This 4 ingredient blueberry sorbet highlights summer’s bounty by using fresh blueberries.
I pride myself on my ability to wear white without splattering any food on myself. Give me spicy miso ramen, a giant bowl of spaghetti and meatballs, or ask me to open a pomegranate, and I’ll finish the task without a splash on my shirt.
I thought I had clean eating skills until this blueberry sorbet gave me a challenge.
Made with fresh blueberries (raw, no cooking down the berries!), this sorbet takes like biting into a dozen blueberries all at once! It was so good that I lost composure for a moment. Before I knew it, a little bit of the sorbet slid off my spoon and dribbled onto my shirt. FAIL.
Blueberry stains are some of the worse. Luckily, I wasn’t too angry or disappointed. This blueberry sorbet is worth the mess and laundry.
Fresh Blueberry Sorbet
I’ve always thought of sorbet as ice cream’s much healthier cousin. No milk, cream, or eggs in this dessert.
It’s made with 4 ingredients: fresh blueberries, lemon juice, sugar, and corn syrup.
Is corn syrup necessary for this sorbet recipe?
I know what you’re thinking: corn syrup, yuck! Corn syrup is different from high fructose corn syrup.
For this recipe, we’re using a little bit of light corn syrup to prevent unwanted crystallization in the blueberry sorbet.
As an invert sugar, light corn syrup helps to keep the sorbet creamy instead of icy when frozen.
Alternatively, you can substitute vodka. And if you’re super concerned about it, you can go ahead and omit it all together.
I love the rich flavors and super dramatic colors of this sorbet.
Summer may be coming to end, but while the sun’s still out and the berries are still bountiful, I’m going to continue enjoying summer’s bounty.
Interested in summer cocktail floats?
We’ve got: blueberry mojito floats, cucumber gin and tonic floats, greyhound cocktail floats, watermelon margarita floats!
- ice cream maker
- 1 ½ pounds fresh blueberries, rinsed and picked through
- 3 Tablespoons fresh squeezed lemon juice
- ½ cup + 2 Tablespoons granulated sugar
- 2 Tablespoons light corn syrup*
- Rinse blueberries and pat dry or toss in colander to remove excess water. Put berries in a bowl of a food processor or blender. Add lemon juice, sugar, and light corn syrup*. Process until mixture is a smooth puree.
- Transfer to an airtight container and let chill in the fridge until cold (1-24 hours).
- Freeze mixture in ice cream maker according to your unit’s instructions. Once sorbet has reached a soft serve consistency, transfer to a freezer safe container. Freeze for at least 2 hours before serving. Allow to sit at room temperature for 5 minutes before scooping and serving. Garnish with fresh mint and additional blueberries.

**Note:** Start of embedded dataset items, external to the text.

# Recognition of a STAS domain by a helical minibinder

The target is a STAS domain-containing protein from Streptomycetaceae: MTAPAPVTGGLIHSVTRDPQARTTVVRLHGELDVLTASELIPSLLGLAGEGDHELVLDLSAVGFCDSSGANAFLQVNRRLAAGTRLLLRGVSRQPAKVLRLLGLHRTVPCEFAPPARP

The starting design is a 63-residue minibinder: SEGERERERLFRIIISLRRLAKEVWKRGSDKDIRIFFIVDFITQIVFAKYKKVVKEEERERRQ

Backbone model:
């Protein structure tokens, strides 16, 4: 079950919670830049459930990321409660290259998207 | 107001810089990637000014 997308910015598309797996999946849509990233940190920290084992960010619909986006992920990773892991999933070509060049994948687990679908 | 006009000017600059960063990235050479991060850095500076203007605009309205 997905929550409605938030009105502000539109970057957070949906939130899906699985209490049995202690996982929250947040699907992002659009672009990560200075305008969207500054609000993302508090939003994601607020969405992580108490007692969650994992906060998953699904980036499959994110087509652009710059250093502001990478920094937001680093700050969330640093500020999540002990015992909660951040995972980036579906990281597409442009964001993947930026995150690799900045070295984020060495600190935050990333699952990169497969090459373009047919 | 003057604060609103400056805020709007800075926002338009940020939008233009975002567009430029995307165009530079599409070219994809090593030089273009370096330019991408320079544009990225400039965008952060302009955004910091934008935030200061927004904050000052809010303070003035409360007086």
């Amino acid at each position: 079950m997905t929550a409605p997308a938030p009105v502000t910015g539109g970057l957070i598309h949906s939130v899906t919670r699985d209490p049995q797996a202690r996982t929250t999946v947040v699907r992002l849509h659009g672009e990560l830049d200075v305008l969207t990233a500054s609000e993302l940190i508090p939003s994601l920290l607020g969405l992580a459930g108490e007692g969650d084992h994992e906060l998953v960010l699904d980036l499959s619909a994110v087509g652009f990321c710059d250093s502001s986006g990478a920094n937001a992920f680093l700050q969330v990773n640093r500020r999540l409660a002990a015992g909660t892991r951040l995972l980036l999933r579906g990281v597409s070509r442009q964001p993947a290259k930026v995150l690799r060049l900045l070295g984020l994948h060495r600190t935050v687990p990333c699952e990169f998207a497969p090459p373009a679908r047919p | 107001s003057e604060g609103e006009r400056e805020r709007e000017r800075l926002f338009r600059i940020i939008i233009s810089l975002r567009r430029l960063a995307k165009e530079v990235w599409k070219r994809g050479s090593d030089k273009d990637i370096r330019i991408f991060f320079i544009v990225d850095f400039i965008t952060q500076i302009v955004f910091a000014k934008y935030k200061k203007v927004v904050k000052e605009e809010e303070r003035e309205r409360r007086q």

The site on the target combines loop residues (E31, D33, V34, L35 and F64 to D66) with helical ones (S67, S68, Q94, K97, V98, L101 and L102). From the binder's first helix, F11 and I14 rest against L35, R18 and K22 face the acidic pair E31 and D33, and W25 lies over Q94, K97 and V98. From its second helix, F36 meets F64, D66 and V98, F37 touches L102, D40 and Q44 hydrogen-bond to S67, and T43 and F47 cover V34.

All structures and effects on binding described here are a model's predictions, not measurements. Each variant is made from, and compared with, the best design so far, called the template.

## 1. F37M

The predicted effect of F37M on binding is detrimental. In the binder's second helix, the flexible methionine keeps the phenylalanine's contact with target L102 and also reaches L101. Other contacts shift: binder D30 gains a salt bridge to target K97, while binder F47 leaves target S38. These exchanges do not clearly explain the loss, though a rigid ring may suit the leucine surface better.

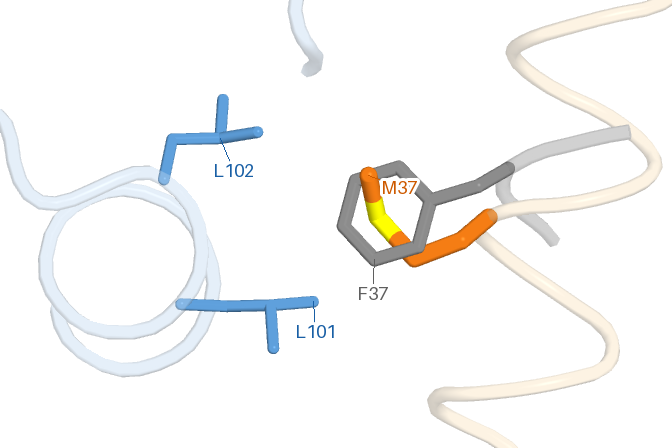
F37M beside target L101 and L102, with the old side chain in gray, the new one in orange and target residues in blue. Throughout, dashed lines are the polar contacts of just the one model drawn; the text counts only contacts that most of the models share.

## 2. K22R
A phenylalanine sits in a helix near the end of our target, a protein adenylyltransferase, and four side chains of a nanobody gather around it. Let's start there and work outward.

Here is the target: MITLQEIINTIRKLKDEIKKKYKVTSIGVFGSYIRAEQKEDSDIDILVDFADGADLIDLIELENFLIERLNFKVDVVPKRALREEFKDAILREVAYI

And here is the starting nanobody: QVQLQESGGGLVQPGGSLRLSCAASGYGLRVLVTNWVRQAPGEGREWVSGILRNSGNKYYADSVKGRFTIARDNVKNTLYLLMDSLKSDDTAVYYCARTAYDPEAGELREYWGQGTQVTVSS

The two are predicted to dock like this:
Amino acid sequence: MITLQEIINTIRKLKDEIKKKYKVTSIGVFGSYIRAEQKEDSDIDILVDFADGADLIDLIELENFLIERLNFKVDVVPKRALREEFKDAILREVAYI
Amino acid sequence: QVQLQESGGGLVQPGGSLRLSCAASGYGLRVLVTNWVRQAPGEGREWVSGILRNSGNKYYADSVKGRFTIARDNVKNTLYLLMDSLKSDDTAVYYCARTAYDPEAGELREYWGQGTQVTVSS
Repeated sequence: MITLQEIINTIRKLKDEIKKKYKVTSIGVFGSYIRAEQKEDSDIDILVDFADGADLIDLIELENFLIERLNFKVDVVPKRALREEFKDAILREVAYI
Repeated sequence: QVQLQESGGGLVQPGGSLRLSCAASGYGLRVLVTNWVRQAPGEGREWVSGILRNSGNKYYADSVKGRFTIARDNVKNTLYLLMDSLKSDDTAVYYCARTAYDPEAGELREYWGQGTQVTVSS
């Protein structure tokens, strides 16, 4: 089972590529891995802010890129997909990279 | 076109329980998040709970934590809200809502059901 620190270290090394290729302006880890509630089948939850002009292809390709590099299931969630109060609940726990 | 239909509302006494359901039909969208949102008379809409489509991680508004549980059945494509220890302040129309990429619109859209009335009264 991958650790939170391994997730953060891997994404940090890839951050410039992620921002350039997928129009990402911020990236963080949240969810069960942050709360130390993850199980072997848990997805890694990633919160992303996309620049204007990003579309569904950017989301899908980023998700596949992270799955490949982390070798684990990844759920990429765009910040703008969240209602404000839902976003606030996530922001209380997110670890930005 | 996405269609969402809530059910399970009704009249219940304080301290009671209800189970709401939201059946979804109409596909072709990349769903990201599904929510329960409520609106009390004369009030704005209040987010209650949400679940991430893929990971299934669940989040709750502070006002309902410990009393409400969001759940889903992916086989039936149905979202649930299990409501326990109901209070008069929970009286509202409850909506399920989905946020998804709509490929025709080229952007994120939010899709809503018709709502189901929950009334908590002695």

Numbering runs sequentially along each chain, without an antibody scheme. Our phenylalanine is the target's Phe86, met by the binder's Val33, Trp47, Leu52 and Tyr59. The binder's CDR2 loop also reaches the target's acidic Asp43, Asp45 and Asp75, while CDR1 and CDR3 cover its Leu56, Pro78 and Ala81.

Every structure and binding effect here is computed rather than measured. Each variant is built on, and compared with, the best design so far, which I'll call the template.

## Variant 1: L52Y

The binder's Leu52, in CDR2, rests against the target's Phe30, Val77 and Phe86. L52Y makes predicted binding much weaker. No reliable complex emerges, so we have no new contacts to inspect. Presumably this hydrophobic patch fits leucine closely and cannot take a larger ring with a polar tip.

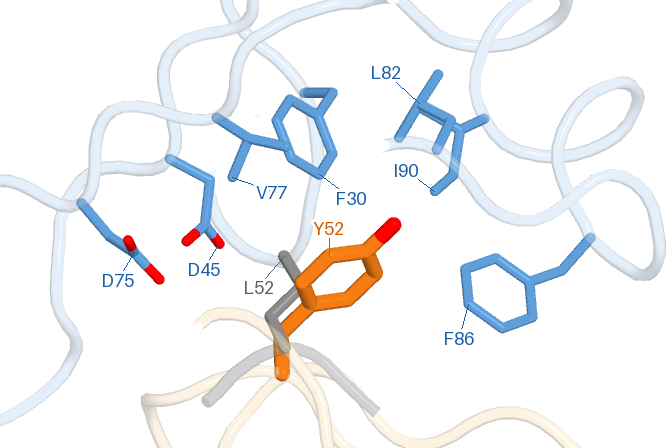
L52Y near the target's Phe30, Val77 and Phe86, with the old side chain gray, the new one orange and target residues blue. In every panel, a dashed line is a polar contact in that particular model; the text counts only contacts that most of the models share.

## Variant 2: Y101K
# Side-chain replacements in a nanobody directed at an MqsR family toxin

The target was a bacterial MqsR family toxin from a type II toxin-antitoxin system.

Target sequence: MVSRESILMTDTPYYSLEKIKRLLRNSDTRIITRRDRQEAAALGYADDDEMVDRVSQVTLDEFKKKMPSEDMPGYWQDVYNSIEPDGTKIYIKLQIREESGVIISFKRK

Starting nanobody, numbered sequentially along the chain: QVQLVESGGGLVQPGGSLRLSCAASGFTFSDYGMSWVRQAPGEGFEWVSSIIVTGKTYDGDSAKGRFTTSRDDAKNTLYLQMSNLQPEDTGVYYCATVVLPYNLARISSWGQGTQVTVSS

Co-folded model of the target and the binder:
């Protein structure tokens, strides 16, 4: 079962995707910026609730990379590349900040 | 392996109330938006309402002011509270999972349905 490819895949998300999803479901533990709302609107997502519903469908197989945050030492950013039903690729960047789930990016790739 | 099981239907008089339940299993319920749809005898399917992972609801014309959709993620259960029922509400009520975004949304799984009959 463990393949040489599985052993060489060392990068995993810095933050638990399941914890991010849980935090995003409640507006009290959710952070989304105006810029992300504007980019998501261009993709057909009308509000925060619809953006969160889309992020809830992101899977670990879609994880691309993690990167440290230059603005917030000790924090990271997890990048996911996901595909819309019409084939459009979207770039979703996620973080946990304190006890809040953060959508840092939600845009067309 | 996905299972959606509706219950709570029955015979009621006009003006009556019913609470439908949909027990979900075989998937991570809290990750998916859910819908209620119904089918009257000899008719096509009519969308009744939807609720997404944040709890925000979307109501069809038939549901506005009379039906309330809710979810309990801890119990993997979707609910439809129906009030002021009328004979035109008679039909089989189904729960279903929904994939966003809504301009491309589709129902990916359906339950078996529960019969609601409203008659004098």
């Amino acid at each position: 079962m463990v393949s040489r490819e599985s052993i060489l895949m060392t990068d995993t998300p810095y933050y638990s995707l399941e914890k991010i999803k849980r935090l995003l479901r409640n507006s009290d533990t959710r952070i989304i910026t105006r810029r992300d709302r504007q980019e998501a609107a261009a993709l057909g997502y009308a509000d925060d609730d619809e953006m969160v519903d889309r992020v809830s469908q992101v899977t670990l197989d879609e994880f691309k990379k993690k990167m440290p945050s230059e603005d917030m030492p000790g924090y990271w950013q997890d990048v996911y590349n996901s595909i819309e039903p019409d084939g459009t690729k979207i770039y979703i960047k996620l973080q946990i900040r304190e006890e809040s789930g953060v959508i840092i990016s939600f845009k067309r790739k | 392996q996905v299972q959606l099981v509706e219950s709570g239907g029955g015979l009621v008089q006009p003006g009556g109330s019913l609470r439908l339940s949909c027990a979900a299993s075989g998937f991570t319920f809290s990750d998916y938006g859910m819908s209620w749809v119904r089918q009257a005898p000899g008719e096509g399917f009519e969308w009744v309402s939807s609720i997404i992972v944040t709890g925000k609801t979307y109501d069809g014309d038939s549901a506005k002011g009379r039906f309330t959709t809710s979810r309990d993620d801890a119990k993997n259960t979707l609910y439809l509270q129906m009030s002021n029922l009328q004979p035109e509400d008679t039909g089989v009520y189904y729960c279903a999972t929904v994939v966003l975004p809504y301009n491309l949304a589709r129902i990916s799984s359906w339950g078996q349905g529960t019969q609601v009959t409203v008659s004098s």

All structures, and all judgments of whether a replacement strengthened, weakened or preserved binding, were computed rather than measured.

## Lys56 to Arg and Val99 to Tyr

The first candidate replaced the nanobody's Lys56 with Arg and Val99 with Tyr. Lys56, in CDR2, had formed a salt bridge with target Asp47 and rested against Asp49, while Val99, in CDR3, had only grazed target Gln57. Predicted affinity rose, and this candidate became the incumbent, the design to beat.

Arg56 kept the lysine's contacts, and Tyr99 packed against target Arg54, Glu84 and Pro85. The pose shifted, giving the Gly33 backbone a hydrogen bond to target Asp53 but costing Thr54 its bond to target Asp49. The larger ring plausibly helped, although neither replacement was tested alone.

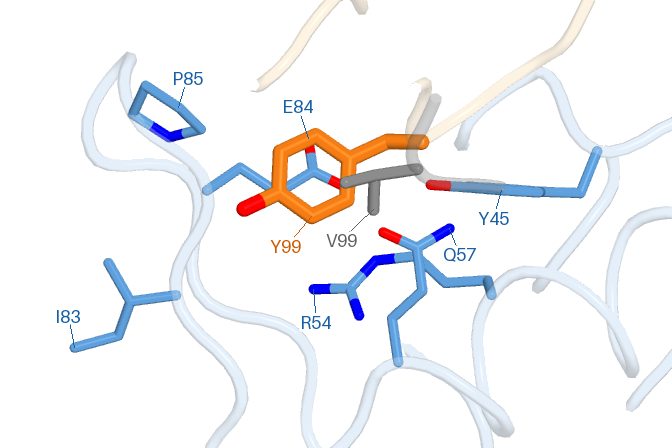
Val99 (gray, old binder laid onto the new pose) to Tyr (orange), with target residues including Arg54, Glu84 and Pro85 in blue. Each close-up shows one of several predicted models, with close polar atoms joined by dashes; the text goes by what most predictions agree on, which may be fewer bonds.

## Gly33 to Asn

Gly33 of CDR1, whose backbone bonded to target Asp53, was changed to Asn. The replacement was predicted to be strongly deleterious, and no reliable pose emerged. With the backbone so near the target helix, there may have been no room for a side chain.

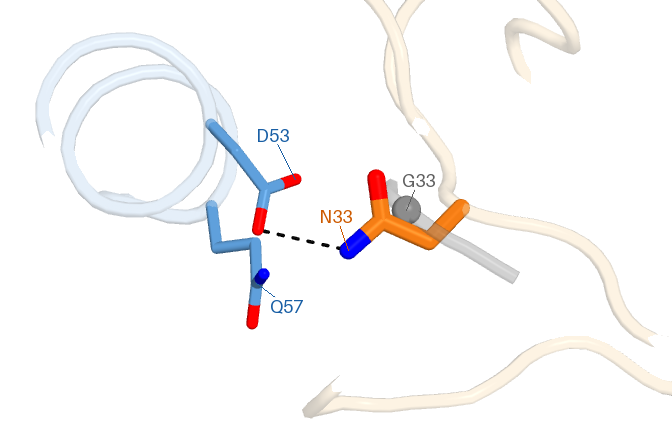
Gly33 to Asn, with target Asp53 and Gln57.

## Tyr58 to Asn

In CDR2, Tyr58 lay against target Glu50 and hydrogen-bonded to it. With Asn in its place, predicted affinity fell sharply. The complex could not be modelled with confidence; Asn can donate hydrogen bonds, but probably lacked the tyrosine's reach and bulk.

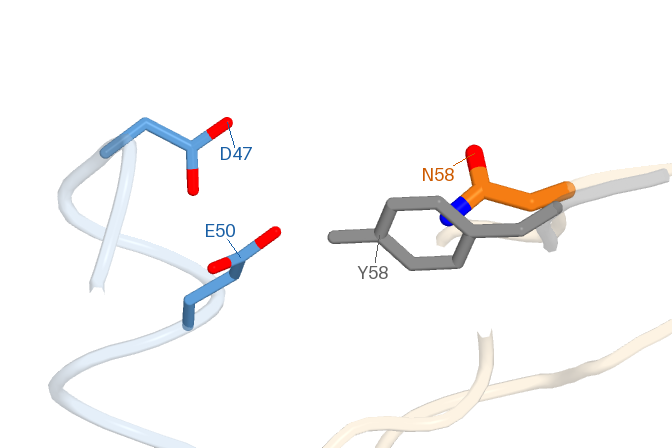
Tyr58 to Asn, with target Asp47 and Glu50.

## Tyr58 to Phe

Reader Questions and Reviews
I love the color of this sorbet, so fresh and delicious! And I wish I had even a fraction of your talent for wearing white and keeping clean!

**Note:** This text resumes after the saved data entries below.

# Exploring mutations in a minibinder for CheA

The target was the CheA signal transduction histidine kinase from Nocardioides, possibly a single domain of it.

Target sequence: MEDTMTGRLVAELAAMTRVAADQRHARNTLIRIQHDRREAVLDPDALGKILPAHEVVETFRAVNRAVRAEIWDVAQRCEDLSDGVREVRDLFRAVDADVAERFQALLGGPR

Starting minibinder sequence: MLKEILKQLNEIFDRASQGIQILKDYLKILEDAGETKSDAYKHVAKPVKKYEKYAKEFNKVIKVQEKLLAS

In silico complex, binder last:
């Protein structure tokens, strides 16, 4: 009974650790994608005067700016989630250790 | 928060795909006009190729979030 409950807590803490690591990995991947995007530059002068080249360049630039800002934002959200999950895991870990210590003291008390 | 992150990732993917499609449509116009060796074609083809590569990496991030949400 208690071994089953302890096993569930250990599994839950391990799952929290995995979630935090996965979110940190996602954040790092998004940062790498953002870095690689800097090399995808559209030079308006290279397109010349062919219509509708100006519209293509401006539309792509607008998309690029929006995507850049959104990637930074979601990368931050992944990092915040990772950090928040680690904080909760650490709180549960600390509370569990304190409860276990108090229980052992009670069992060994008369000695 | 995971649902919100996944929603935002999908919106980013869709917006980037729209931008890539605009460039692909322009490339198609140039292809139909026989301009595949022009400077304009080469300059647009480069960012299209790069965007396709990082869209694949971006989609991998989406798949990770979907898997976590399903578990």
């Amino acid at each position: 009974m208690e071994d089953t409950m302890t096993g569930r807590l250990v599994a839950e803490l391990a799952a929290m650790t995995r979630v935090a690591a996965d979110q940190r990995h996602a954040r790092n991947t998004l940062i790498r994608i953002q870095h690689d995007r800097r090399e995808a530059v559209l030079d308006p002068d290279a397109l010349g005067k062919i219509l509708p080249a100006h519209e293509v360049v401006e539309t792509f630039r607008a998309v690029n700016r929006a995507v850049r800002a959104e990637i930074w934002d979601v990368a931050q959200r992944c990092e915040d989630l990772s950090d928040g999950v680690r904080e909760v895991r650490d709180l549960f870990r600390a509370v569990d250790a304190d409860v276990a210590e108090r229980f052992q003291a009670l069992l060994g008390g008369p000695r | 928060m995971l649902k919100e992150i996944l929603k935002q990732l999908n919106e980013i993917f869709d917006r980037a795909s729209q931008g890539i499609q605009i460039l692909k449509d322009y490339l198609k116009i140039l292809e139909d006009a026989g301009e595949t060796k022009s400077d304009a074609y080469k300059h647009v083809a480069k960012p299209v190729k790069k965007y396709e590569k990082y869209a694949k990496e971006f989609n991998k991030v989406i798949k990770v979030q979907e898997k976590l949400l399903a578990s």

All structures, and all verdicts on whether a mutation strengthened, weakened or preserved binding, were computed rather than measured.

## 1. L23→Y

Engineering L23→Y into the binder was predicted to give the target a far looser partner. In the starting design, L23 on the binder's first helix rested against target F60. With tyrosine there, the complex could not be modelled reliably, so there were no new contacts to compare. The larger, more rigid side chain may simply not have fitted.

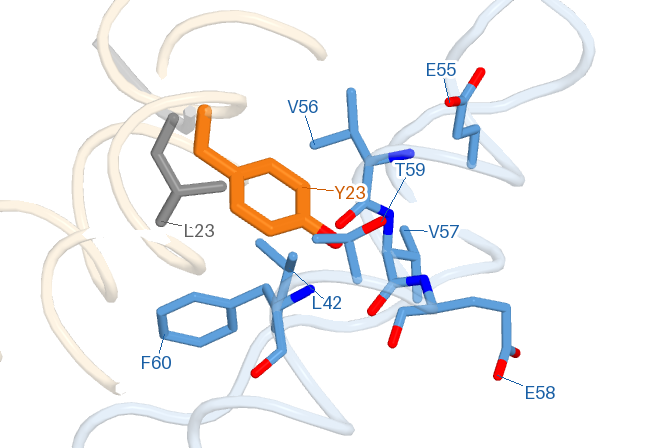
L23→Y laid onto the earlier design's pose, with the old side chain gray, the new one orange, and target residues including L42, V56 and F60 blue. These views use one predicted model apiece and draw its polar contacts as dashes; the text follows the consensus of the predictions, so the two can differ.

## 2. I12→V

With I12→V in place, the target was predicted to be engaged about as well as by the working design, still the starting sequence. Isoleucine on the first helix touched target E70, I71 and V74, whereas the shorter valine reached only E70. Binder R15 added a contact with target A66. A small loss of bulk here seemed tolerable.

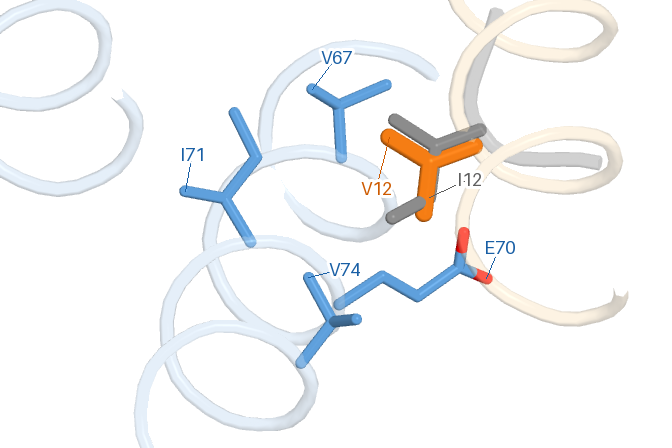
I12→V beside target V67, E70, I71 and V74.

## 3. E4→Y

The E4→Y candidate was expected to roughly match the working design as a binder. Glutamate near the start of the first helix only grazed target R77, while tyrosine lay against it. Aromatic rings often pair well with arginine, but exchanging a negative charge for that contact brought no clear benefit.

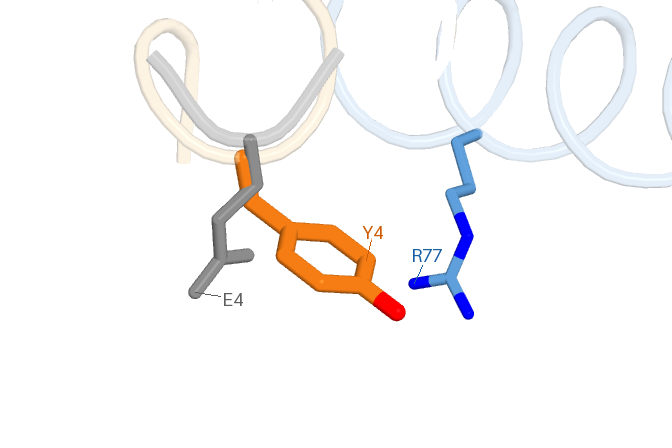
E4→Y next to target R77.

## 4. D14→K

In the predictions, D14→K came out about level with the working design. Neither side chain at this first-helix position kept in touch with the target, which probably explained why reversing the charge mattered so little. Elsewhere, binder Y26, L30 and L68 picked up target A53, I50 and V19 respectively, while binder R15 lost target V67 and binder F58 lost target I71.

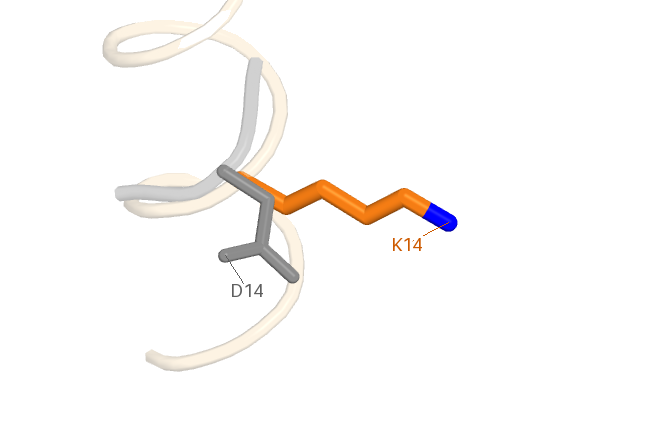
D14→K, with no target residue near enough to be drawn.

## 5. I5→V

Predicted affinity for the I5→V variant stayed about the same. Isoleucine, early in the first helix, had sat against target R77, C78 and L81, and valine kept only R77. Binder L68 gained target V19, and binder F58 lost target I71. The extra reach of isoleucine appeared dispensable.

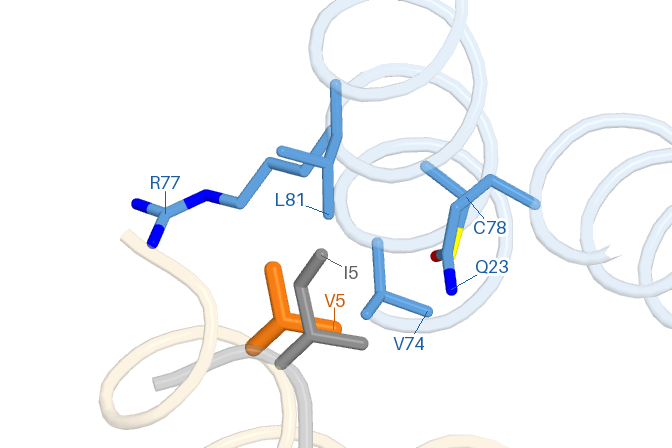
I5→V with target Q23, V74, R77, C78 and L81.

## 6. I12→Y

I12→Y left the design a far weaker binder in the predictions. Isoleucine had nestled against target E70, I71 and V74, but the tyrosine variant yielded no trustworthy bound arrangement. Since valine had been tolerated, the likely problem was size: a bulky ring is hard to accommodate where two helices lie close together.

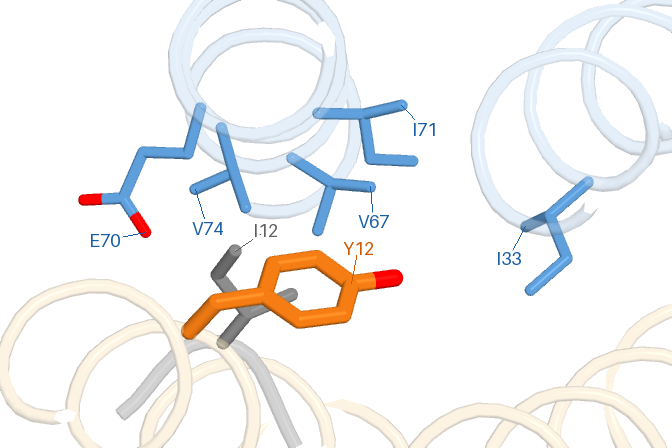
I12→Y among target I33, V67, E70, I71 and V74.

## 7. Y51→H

This is super gorgeous, and yes, I’d say definitely worth a little extra laundry time.
Such pretty pictures! I really need to make sorbet and give ice cream a little break :)
I am totally the opposite! I won’t spill anything on myself unless I’m wearing white. ? Coffee, tomato sauce, chocolate–if I’m in white, you name it, and I’ll be wearing it. This sorbet looks amazing! I wouldn’t be mad either if I spilled this on myself!
LOVE the gorgeous color of this sorbet! A perfect summertime treat. :)
I wish I had your skills. I am lucky if I can wear anything for an hour and not managed to get it dirty somehow. This blueberry sorbet is totally worth getting messy for. I can’t get over the deep color. It’s beautiful!
Just gorgeous! What a wonderful way to use up my blueberry stash.
I love the color of this sorbet…blueberries are my kids’ favorite summer fruit.
Could you use honey instead of corn syrup?
I don’t suggest it. Honey will change the flavor of the sorbet. Light corn syrup does not add flavor. If you prefer not to use corn syrup, I suggest using glucose syrup (invert sugar) or vodka. Or, simply omit. However, the resulting sorbet will be a bit icy in texture.
I made this recipe and I loved it. Also did a raspberry sorbet and it turned out just as good. Next I’ll try a pineapple sorbet using this same recipe but substituting the fruit.